Вересов возвел вокруг себя ограду из несложных правил и запретов еще в самом начале жизненного пути и был убежден в ее нерушимой, железобетонной прочности, пока однажды Нина Минаева не приблизила свое лицо к его лицу и не посмотрела ему в глаза зелеными, подтянутыми к вискам глазами, и от пристального взгляда этого у него похолодели кончики пальцев. Она перешагнула через ограду, даже не заметив ее, и Николай Александрович понял, что возводил ее не из железобетона и колючей проволоки наивных общежитейских премудростей, а из сыпучего песка, и от сознания собственной беззащитности перед тем, что вдруг, незванным, вошло в его жизнь, у него тоскливо сжималось сердце.
Еще ничего между ними, в сущности, не было, кроме нескольких более или менее случайных разговоров, но Вересов ощущал, что ограда рухнула, а вместе с нею рухнул и привычный, налаженный мир, в котором, хорошо ли, худо ли, он прожил чуть не пять десятков лет. И он то протягивал руку к телефону, то отдергивал как ошпаренный, — всегда решительный и даже несколько прямолинейный, теперь Николай Александрович чувствовал себя робким, растерянным и малодушным.
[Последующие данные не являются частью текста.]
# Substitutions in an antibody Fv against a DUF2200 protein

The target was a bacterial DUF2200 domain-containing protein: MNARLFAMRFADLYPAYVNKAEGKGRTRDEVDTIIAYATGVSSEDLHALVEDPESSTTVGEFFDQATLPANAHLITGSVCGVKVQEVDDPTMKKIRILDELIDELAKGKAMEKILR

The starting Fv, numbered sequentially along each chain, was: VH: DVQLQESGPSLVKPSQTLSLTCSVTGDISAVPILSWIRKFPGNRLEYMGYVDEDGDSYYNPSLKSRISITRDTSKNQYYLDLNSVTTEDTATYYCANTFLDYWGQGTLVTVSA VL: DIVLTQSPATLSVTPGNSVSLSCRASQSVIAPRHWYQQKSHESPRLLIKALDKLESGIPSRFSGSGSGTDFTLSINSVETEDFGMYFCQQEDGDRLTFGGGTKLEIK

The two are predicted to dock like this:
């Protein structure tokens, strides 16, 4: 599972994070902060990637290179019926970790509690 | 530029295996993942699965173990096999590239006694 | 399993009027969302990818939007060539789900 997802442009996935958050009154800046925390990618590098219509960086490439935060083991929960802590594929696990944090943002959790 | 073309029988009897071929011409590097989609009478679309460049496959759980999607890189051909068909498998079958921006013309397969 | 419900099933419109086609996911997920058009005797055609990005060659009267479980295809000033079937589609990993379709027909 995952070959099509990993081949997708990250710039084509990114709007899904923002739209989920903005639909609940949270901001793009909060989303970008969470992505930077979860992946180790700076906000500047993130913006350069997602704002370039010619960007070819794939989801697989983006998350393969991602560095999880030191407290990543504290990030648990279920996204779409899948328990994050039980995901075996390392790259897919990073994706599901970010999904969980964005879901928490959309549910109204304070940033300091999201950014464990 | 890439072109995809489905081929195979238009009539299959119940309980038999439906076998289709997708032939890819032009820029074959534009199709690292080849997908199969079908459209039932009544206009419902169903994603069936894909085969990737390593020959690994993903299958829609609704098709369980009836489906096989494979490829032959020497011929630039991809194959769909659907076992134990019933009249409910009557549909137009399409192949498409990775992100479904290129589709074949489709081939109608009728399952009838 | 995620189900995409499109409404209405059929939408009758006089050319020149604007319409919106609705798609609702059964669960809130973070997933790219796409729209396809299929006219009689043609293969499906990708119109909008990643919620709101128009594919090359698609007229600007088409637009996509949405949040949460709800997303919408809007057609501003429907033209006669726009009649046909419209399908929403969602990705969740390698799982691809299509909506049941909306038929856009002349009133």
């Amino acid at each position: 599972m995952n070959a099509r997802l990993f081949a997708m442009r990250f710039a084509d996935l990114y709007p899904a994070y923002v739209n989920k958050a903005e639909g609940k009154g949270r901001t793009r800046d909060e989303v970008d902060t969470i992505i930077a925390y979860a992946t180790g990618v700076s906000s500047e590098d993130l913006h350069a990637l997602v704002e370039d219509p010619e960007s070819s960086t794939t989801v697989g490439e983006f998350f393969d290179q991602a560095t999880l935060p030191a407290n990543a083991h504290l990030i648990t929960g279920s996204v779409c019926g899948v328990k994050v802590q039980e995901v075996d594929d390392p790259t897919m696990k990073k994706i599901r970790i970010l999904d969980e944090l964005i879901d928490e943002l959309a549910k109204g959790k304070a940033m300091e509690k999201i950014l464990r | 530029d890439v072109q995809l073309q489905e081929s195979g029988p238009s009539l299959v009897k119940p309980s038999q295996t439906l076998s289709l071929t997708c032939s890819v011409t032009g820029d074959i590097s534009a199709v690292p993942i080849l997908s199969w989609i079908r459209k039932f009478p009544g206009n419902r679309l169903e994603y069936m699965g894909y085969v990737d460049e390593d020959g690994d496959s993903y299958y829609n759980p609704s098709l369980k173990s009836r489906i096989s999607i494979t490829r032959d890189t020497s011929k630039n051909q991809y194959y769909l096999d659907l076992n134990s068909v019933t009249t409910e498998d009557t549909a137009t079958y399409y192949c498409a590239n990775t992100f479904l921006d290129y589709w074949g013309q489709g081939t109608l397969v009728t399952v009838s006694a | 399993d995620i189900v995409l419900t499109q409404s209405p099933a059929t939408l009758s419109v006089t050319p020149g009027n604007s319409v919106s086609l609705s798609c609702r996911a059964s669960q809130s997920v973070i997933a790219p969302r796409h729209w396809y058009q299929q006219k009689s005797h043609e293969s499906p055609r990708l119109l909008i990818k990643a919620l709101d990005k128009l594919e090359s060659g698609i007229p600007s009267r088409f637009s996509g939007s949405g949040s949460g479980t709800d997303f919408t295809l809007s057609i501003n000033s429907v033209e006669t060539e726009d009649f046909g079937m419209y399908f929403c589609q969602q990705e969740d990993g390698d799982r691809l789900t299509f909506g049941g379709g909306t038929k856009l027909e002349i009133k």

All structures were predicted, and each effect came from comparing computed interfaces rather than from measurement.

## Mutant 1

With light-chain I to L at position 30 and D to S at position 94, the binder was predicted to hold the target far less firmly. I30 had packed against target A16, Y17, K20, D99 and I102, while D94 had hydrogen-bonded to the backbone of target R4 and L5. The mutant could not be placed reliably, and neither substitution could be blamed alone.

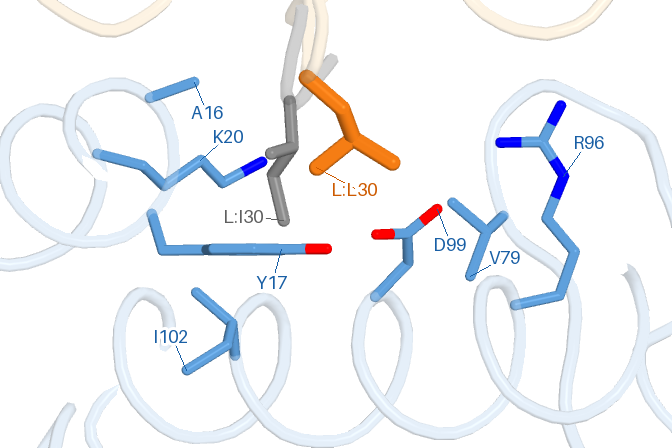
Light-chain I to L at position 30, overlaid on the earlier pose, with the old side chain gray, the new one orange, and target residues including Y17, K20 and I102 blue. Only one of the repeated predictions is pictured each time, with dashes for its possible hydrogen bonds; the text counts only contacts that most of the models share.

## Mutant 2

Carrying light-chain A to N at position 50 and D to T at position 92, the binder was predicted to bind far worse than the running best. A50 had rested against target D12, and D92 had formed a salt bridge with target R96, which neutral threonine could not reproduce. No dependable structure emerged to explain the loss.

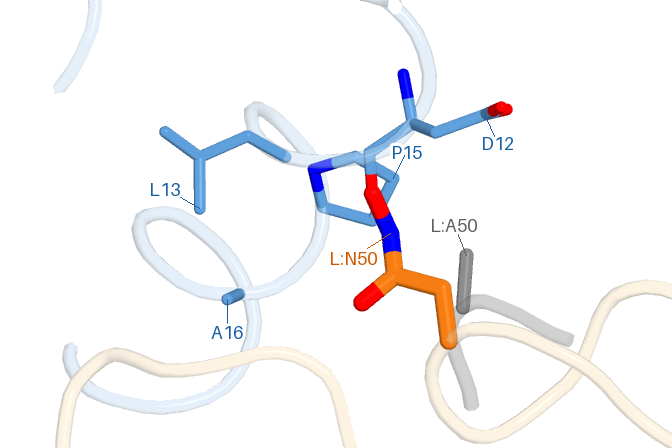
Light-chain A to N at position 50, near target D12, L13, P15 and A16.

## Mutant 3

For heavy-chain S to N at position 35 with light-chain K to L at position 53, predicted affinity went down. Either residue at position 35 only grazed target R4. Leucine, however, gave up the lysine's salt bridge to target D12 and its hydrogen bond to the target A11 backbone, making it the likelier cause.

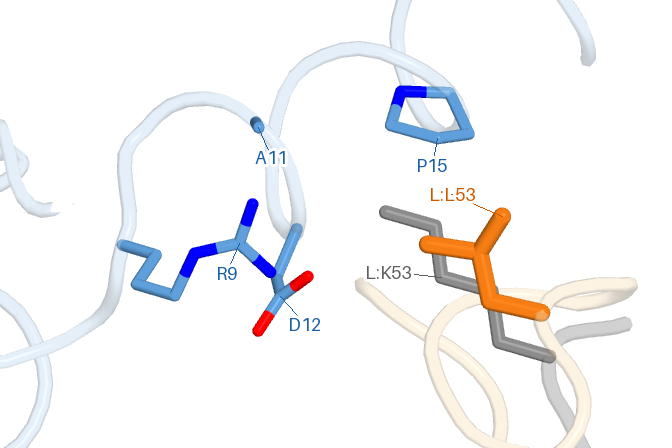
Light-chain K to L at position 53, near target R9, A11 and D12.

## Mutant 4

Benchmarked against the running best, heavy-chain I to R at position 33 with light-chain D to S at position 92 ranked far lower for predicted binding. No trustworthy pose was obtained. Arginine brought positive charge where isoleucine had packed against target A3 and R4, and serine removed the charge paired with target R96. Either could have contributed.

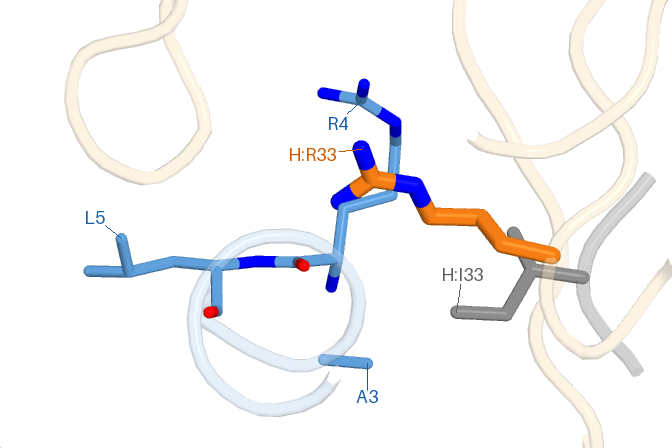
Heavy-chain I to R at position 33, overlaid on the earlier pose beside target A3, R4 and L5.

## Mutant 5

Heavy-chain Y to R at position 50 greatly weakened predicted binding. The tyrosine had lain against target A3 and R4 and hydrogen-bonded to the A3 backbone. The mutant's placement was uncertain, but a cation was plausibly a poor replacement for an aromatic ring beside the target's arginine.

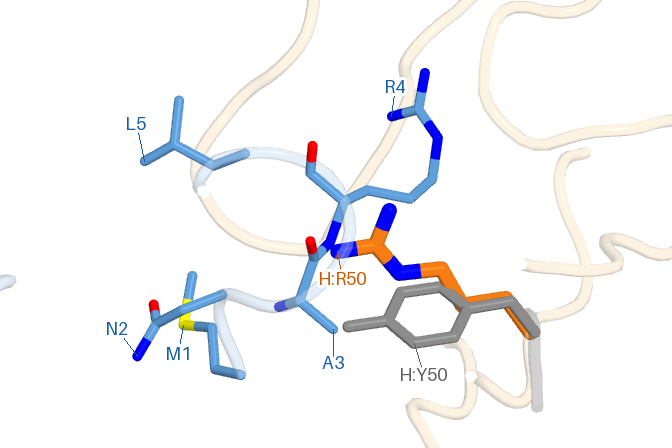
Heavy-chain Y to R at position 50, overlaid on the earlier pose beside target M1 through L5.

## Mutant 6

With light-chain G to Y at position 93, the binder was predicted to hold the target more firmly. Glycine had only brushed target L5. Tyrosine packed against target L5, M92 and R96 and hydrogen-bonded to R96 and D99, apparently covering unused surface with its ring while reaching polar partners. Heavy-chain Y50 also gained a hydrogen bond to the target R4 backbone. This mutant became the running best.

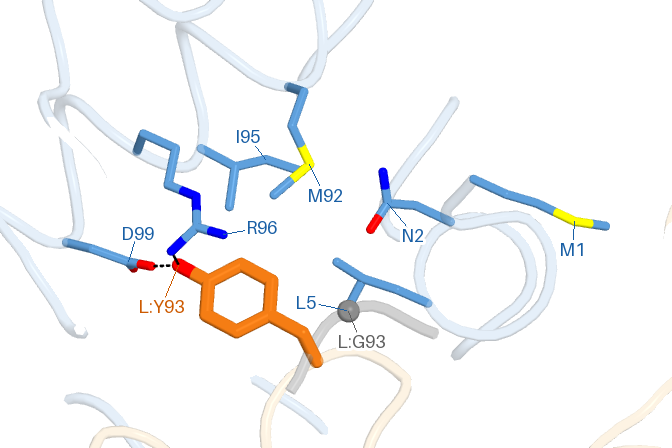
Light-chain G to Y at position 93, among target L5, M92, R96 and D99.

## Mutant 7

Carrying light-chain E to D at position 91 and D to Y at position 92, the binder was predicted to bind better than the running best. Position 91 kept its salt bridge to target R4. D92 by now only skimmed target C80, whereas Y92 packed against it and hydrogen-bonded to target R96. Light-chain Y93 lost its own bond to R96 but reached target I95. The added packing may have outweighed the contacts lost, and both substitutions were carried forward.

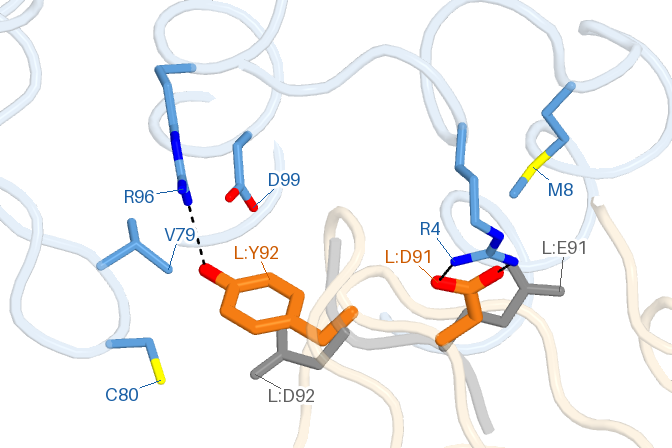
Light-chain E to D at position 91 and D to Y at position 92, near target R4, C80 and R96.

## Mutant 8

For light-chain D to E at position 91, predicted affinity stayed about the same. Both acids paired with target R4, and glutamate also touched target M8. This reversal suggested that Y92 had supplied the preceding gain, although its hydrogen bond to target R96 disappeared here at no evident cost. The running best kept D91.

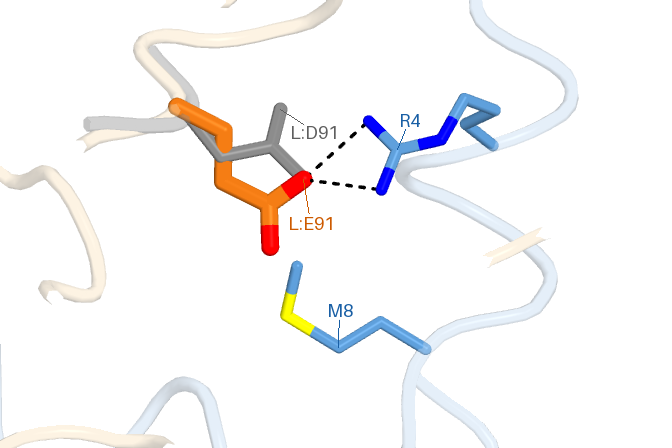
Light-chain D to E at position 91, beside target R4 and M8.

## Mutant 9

Обхватив голову руками, он сидел за письменным столом. Настольная лампа высвечивала разбросанные страницы рукописи. Они были испещрены поправками, словно Николай Александрович надеялся стилистическими ухищрениями отвести от Федора Белозерова удар. Он понимал, что это нелепо, статья требовала ясности и четкости, а слова ложились на бумагу вялые, случайные, как если бы профессор писал о туманности Андромеды или о конверторном производстве стали — о чем-то далеком и неизвестном, а не о том, что было выношено и выстрадано, как мать вынашивает младенца, что стоило трех лет поисков, экспериментов, операций. Он ловил себя на мысли, что эта статья не нужна не только Федору, его самого она уже нисколько не интересовала, как не интересовало все сделанное, доказанное. Мне она не нужна, она нужна больным, которых избавит от болезни, и практическим врачам, а меня теперь занимает совсем иное: гипертермия. Вот над чем стоит поломать голову, а не растрачивать серое вещество на отработанный пар. Зря я не поручил написать статью Сухорукову и Басову, а взялся сам — из-за Федора взялся, а что это может изменить…
Таял, размывался круг света на столе, синели окна, словно кто-то невидимый протирал их мягкой влажной тряпкой, оживало угомонившееся на ночь каменное ущелье улицы, заполняясь ревом моторов, и Вересов с облегчением откладывал ручку, чтобы снова окунуться в суету дня, где ни для размышлений, ни для переживаний попросту не оставалось места.